--- Task requirements ---
Find the word "QIIFPGDDDGSDYFYFIYQDKDGNYKIDMFIFDDDDDYLFILDLNQEQYDIFMELMEEAKKSSSSEIISALKEEFGKDNKKIYIFRDGDIELIQ" in the data. Return every line where it appears.

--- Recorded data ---
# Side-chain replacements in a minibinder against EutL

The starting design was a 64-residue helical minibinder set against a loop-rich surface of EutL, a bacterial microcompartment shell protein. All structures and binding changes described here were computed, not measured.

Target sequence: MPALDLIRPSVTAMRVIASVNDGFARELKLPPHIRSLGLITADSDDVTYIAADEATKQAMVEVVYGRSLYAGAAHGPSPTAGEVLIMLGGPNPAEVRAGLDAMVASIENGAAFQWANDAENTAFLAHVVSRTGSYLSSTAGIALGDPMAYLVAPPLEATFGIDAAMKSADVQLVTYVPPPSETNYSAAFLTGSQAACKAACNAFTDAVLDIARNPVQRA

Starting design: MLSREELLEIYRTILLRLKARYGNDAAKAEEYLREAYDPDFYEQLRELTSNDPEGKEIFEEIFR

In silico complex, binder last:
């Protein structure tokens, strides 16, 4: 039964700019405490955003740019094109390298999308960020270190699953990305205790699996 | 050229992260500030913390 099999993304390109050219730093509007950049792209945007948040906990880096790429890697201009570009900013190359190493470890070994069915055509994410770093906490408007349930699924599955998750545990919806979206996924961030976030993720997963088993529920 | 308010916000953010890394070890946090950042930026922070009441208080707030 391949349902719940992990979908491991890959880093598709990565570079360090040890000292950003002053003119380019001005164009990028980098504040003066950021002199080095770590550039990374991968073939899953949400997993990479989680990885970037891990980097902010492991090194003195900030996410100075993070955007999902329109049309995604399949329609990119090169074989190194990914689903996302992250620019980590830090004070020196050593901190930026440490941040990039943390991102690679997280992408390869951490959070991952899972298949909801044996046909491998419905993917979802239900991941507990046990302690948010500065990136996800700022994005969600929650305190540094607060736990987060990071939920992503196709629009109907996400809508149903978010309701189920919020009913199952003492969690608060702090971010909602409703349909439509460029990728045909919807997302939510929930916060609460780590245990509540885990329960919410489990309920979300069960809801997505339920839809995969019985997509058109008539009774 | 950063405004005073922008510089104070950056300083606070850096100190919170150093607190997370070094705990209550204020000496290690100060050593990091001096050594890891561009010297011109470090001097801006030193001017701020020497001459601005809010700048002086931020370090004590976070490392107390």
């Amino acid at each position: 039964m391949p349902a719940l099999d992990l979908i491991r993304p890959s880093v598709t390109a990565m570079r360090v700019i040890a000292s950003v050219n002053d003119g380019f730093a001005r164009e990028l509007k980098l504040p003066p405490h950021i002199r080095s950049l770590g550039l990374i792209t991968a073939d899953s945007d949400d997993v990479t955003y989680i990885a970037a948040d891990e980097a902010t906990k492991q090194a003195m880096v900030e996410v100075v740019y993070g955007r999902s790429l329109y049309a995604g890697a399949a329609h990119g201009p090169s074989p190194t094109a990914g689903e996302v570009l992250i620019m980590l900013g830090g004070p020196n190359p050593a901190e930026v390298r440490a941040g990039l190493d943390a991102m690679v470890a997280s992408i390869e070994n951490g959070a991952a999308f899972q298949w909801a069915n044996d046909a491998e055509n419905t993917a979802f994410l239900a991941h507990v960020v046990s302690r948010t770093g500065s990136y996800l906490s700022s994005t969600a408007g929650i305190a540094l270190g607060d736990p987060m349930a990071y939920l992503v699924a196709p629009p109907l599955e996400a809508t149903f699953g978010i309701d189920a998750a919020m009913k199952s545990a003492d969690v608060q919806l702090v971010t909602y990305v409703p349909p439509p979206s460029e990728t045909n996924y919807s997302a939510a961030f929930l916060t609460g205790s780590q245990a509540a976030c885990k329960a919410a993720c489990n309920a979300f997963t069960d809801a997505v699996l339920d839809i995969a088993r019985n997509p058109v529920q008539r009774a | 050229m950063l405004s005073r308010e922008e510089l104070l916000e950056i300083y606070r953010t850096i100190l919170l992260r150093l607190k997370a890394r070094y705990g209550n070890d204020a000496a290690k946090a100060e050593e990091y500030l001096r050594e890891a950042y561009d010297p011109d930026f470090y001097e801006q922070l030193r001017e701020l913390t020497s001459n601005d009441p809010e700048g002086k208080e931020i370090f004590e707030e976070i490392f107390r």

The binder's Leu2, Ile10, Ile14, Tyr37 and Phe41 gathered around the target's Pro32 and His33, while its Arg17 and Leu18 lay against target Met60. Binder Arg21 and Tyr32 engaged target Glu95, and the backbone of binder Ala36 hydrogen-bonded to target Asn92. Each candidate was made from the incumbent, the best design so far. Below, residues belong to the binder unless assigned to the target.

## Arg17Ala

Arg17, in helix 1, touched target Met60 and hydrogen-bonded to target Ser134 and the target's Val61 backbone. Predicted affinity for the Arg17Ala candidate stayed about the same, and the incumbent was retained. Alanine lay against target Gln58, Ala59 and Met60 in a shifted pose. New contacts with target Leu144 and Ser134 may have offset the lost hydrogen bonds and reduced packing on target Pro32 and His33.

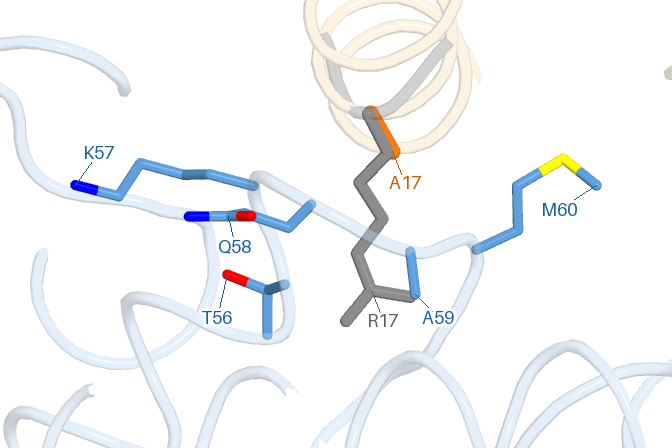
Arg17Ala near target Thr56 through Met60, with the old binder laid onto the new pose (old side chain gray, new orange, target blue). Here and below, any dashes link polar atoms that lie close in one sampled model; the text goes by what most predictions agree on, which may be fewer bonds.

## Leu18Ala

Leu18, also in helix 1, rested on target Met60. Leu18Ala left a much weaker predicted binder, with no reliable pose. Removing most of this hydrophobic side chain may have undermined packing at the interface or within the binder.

...

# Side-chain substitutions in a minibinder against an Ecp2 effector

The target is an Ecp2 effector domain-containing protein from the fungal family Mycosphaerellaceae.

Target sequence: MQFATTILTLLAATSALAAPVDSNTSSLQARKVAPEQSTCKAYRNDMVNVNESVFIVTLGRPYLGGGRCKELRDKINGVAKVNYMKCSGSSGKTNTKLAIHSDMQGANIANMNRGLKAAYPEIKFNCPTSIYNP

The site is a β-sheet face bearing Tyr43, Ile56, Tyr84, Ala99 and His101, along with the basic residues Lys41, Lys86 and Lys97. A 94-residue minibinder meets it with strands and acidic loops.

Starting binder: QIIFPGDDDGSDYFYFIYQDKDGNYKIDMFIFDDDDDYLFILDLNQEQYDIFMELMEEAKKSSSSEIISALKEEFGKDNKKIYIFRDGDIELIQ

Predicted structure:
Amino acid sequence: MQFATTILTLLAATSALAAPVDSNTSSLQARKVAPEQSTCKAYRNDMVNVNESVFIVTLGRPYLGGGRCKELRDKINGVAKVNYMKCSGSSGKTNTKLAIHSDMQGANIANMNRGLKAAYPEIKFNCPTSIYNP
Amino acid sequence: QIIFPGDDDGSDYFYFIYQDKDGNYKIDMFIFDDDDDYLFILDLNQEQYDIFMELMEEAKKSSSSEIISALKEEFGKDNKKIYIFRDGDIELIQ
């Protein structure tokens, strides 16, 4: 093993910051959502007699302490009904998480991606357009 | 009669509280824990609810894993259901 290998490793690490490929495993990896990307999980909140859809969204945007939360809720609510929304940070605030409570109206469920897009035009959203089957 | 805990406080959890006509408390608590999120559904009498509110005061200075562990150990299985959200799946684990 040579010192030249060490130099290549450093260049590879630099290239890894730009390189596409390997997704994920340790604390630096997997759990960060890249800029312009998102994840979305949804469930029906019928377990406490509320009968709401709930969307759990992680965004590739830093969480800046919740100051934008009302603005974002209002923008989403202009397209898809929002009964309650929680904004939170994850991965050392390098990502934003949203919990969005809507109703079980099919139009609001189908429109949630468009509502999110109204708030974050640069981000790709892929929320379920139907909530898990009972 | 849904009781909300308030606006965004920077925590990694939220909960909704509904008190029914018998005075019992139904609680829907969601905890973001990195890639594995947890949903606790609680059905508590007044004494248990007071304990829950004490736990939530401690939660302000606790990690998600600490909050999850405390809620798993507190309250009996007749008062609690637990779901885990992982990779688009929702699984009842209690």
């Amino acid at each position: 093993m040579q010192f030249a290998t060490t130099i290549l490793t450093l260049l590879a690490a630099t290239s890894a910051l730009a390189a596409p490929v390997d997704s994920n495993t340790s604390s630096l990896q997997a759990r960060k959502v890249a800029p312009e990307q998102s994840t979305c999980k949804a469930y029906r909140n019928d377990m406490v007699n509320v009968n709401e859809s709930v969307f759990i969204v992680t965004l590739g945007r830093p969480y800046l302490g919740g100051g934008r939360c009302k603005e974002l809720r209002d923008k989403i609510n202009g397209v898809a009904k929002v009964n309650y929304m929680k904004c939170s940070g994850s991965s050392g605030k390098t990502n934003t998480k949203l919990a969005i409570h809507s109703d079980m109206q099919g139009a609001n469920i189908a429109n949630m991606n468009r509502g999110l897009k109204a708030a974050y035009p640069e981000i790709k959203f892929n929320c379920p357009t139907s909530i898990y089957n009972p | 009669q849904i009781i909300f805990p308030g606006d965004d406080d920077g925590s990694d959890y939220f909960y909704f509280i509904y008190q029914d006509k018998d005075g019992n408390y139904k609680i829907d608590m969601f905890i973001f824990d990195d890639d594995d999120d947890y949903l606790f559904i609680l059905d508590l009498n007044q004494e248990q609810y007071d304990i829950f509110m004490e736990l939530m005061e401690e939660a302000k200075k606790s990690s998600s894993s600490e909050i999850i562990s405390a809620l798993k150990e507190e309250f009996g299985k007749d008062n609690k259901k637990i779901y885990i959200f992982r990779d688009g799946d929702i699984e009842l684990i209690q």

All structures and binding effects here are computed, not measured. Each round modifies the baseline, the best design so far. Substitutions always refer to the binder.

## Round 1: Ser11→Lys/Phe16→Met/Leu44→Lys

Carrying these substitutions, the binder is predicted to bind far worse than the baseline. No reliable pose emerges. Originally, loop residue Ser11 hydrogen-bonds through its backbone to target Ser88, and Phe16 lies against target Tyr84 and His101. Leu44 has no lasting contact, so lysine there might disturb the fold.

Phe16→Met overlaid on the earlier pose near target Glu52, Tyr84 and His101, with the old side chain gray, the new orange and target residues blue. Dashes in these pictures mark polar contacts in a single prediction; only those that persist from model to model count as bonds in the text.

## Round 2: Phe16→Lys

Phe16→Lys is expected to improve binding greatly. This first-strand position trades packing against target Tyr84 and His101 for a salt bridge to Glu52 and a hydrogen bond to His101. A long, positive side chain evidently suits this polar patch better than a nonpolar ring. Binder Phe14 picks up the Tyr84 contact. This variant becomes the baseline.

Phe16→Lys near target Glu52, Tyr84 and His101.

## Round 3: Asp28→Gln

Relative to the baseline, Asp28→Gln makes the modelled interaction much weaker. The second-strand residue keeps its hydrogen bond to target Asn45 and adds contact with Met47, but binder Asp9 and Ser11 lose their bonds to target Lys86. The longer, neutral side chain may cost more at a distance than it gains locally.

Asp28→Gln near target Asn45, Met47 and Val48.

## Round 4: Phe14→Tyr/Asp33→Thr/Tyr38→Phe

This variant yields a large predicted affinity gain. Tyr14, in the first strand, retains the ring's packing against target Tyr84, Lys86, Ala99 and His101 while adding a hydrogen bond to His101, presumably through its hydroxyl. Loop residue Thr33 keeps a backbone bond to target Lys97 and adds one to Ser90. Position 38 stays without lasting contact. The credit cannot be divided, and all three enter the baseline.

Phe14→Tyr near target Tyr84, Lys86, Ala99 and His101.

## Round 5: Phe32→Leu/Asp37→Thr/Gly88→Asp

--- Task solution ---
Starting binder: QIIFPGDDDGSDYFYFIYQDKDGNYKIDMFIFDDDDDYLFILDLNQEQYDIFMELMEEAKKSSSSEIISALKEEFGKDNKKIYIFRDGDIELIQ
Amino acid sequence: QIIFPGDDDGSDYFYFIYQDKDGNYKIDMFIFDDDDDYLFILDLNQEQYDIFMELMEEAKKSSSSEIISALKEEFGKDNKKIYIFRDGDIELIQ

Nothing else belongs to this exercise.